Квартирные выставки 60–80-х были не только маленькой территорией творческой свободы, полем для эксперимента, «новым словом в искусстве».

Они были еще и баррикадой.

Но баррикадой совершенно особой.

Вот как Хрущев высказывался об «Обнаженной» Роберта Фалька, возмутившей его самим изображением женского тела:

«…У нас покамест такое «творчество» считается неприличным, у нас милиционер задержит».

Собственно «политики», политического высказывания в картинах нон-конформистов не было, не было его, как правило, и на квартирных выставках — дело совсем в другом. «Политика», как верно почувствовал Никита Сергеевич, была в самом способе изображения, высказывания. В том, насколько сильно она отличилась от общепринятого, советского взгляда на искусство: как надо писать, рисовать, сочинять, ставить. От советского канона.

Выставка «Искусство за закрытыми дверями. Квартирные выставки 60–80-х». Фото: Борис Минаев

Тарковского советские чиновники боялись и не любили не за то, что он «занимался политикой», а за то, что он был другой, за то, что он «непонятен народу».

Была четкая грань между тем и этим.

Здесь — «государственное искусство», здесь — «антигосударственное».

Сейчас такой грани нет. За долгие годы относительной свободы она размылась. Нет того самого канона: как надо рисовать, писать, ставить, сочинять.

Можно как угодно переиначивать классику в театре и придумывать любые в выставочных залах перформансы, писать романы любым языком. Все возможно, была бы у творца налицо политическая лояльность или хотя бы нейтральность.

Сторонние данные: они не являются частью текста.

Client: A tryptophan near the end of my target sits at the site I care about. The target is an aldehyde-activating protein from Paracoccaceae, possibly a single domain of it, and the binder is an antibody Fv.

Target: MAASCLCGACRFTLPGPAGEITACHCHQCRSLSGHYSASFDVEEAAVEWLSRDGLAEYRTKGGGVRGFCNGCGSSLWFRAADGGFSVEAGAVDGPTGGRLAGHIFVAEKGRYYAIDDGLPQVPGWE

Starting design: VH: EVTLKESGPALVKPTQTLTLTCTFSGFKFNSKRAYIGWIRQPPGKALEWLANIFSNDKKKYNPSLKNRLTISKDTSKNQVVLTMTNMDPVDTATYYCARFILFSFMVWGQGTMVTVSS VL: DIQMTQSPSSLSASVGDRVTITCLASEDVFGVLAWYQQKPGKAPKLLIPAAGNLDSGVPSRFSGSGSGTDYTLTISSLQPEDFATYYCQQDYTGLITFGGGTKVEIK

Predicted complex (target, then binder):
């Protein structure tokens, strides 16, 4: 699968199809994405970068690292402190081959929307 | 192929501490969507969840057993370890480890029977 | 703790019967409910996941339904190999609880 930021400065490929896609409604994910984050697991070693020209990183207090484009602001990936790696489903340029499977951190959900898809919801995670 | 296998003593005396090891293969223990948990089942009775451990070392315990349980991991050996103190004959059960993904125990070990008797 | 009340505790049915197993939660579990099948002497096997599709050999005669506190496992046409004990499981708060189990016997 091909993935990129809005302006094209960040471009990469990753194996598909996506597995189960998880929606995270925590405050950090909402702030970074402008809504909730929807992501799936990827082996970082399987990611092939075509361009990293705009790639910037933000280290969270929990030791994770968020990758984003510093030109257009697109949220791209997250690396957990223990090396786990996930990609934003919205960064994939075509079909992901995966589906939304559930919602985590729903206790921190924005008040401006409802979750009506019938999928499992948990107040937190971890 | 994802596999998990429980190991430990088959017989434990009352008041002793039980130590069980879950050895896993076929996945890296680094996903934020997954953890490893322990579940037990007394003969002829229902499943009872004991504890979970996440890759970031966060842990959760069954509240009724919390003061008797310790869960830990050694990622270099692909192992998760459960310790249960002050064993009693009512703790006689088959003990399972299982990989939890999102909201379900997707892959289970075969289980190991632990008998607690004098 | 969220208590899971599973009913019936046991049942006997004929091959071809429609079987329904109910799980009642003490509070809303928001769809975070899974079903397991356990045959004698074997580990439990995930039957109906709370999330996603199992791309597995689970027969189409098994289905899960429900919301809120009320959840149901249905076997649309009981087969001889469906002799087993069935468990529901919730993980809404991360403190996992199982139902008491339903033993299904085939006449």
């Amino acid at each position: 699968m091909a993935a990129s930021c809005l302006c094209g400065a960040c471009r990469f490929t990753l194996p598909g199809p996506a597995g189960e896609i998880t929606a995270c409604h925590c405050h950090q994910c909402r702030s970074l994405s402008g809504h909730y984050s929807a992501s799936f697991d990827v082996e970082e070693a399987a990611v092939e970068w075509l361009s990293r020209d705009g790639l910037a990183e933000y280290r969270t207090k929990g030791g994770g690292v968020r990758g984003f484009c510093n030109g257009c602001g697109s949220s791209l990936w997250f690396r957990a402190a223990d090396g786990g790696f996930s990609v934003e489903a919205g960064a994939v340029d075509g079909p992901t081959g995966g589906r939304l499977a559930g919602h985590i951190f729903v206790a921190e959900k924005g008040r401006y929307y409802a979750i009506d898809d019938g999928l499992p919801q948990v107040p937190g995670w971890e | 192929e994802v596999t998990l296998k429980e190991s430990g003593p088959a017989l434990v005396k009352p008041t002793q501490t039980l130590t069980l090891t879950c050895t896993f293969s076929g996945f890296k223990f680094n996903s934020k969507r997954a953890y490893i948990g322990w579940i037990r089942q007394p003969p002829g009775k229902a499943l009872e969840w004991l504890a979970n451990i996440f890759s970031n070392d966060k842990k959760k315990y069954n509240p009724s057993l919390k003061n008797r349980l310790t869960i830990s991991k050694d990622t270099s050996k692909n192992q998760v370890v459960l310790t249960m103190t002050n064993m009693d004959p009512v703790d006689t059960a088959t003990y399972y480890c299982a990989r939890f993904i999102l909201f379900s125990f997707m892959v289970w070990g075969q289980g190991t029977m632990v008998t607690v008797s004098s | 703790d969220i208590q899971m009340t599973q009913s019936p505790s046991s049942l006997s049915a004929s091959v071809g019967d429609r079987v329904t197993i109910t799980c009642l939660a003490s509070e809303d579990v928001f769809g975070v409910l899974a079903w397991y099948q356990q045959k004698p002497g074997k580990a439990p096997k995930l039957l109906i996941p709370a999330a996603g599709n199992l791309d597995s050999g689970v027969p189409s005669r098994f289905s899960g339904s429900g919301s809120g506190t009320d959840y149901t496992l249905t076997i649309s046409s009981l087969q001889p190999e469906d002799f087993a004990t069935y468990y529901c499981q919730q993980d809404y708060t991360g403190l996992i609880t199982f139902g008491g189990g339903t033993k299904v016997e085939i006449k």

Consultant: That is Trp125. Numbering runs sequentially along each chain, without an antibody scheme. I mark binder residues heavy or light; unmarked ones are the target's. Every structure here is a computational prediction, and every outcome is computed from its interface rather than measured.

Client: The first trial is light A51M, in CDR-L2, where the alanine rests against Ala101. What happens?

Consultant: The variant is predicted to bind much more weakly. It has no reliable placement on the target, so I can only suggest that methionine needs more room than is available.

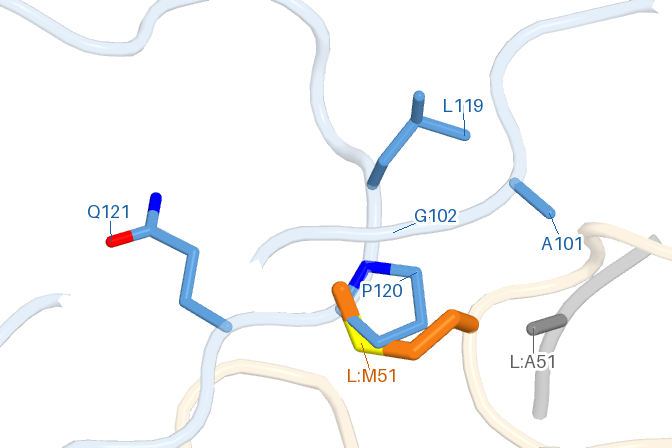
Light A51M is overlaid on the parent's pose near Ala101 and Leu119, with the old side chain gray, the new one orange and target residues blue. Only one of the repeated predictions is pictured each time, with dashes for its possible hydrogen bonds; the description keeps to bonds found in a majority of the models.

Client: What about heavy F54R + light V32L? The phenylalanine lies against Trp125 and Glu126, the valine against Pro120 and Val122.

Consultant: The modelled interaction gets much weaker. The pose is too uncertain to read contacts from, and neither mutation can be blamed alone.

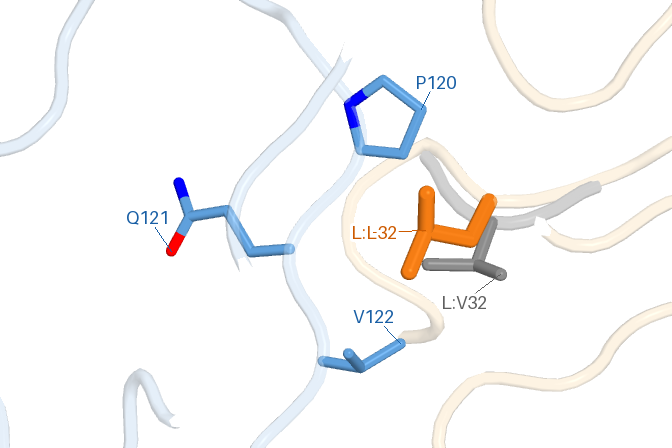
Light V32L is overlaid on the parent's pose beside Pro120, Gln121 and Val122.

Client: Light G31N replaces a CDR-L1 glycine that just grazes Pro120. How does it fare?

Все попытки воссоздать «канон», сколько бы ни стоил денег очередной сериал о неправильных декабристах или правильном царе, пока ни к чему не привели.

А раз нет государственного канона — нет и острого, всем понятного нового языка, энергии культурного сопротивления.

Нет необходимости проводить выставки в квартире и ставить спектакли в подвале. То есть она есть — но по причинам почти всегда деловым, практическим.

Независимое или альтернативное искусство, которое есть и будет всегда, — уже не борется с монолитным общепринятым каноном, охраняющим «государственные» ценности. Не имеет в виду Левиафана.

Милиционер — за редкими, всем известными исключениями — не задержит. Эта невольная немота искусства в определенном смысле — она, мне кажется, наступила надолго, возможно, навсегда.

В советское время широкая публика прекрасно понимала, за что преследуют диссидентов, осознавала логику этого преследования, хотя далеко не всегда с ней соглашалась. А вот за что преследуют и запрещают поэтов, писателей, художников, режиссеров — не понимала. И не принимала этой логики.

Протест против государственного канона зрел именно в этой сфере. И созрел — до прямых уже «песен протеста» перед перестройкой и во время нее, которые подхватили миллионы. Ну что там говорить. 

Выставка в Петроверигском «заставляет задуматься». Жаль, что она завершилась.

* Признано в РФ «иноагентом» и нежелательной организацией.